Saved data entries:
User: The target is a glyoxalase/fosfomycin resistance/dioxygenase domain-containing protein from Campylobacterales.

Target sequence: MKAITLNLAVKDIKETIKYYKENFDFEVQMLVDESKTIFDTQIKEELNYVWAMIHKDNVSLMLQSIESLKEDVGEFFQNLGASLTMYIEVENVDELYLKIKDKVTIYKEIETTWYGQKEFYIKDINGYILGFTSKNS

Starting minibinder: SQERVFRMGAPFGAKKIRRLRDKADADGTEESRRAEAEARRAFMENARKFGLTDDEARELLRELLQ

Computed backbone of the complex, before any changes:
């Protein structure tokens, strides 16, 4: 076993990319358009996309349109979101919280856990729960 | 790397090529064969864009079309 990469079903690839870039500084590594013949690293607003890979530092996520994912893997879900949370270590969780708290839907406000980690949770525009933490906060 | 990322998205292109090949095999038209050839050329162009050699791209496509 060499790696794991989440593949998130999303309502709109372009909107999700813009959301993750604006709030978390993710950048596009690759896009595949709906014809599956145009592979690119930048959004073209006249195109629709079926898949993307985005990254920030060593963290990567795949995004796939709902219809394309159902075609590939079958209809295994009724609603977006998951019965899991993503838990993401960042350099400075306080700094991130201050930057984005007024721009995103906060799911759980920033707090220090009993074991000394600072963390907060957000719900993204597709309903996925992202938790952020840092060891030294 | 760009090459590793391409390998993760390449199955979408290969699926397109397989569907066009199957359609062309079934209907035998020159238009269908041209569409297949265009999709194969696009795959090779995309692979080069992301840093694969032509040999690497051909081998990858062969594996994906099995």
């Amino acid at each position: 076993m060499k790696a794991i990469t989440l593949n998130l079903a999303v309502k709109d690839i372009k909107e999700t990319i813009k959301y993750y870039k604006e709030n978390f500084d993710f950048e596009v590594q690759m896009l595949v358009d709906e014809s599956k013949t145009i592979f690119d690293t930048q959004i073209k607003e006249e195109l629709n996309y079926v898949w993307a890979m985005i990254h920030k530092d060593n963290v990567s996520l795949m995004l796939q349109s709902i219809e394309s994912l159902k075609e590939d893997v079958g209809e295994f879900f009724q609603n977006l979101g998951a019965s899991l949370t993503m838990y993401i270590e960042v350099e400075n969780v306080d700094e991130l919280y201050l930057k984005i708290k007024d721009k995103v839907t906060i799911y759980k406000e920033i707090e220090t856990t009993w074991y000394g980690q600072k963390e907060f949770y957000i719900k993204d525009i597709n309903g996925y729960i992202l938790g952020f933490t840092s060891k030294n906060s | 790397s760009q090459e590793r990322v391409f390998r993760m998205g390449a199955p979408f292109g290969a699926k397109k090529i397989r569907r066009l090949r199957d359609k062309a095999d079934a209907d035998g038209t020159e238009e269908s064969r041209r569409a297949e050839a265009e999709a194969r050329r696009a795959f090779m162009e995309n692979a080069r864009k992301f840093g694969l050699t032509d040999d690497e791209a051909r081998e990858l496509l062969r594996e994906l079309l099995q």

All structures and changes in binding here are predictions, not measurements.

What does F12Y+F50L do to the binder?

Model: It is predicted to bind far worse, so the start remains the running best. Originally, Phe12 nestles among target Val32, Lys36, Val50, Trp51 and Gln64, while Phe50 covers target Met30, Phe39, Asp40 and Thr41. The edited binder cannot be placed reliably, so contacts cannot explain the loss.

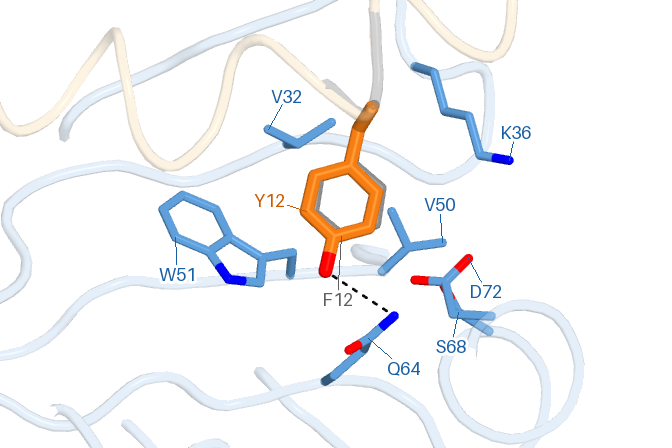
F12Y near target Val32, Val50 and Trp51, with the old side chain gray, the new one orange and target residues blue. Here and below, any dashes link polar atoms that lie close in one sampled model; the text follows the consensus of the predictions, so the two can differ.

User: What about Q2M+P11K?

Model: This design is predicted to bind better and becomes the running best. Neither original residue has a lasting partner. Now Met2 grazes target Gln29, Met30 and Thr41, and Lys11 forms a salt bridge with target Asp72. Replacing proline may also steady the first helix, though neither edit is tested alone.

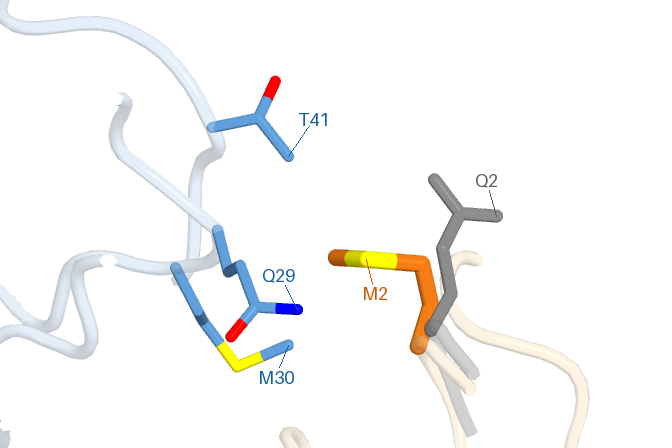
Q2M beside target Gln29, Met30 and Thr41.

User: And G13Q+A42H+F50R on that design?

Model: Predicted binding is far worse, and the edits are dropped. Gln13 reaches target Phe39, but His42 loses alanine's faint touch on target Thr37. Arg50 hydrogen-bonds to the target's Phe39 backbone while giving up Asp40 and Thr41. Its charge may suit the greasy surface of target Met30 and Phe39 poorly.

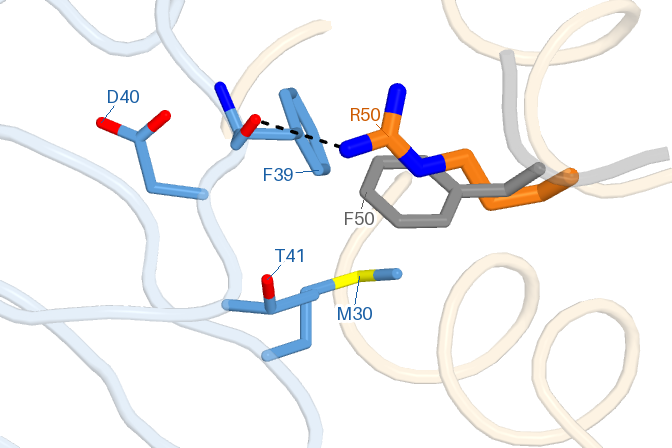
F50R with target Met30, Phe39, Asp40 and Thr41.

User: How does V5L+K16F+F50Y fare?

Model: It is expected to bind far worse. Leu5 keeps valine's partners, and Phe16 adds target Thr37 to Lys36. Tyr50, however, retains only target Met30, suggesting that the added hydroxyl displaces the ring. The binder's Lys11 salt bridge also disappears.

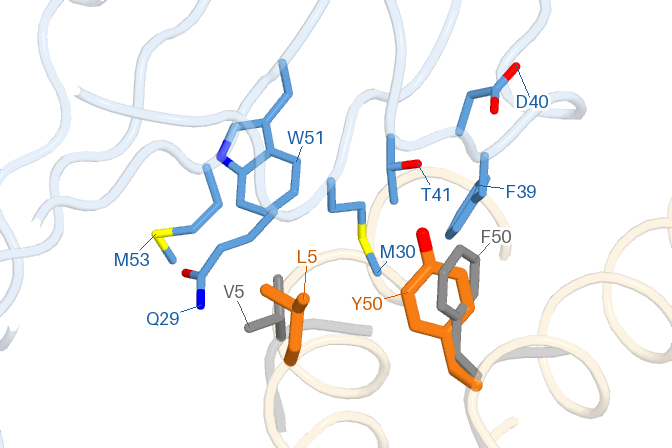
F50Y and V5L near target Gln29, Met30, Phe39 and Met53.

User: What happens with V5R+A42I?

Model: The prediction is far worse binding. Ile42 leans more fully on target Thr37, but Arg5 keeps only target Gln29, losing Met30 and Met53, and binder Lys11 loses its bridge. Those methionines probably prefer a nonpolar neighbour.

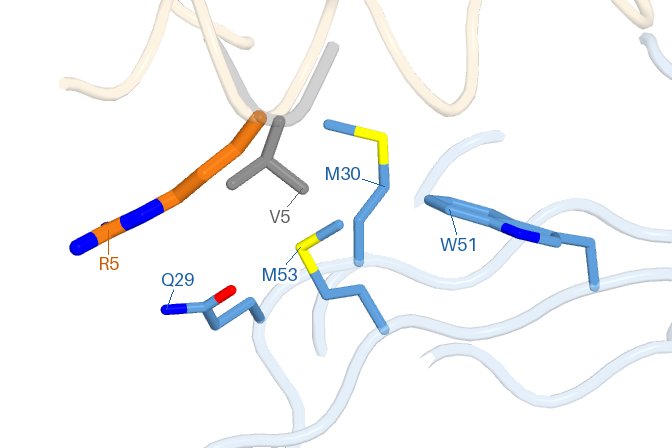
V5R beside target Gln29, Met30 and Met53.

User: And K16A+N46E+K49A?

*WORK ORDER*. Give back precisely the lines above that start at the line containing "User: And G13Q+A42H+F50R on that design?" and end at the line containing "Model: Predicted binding", inclusive. No other lines belong in the output.

*FINAL ANSWER*.
User: And G13Q+A42H+F50R on that design?

Model: Predicted binding is far worse, and the edits are dropped. Gln13 reaches target Phe39, but His42 loses alanine's faint touch on target Thr37. Arg50 hydrogen-bonds to the target's Phe39 backbone while giving up Asp40 and Thr41. Its charge may suit the greasy surface of target Met30 and Phe39 poorly.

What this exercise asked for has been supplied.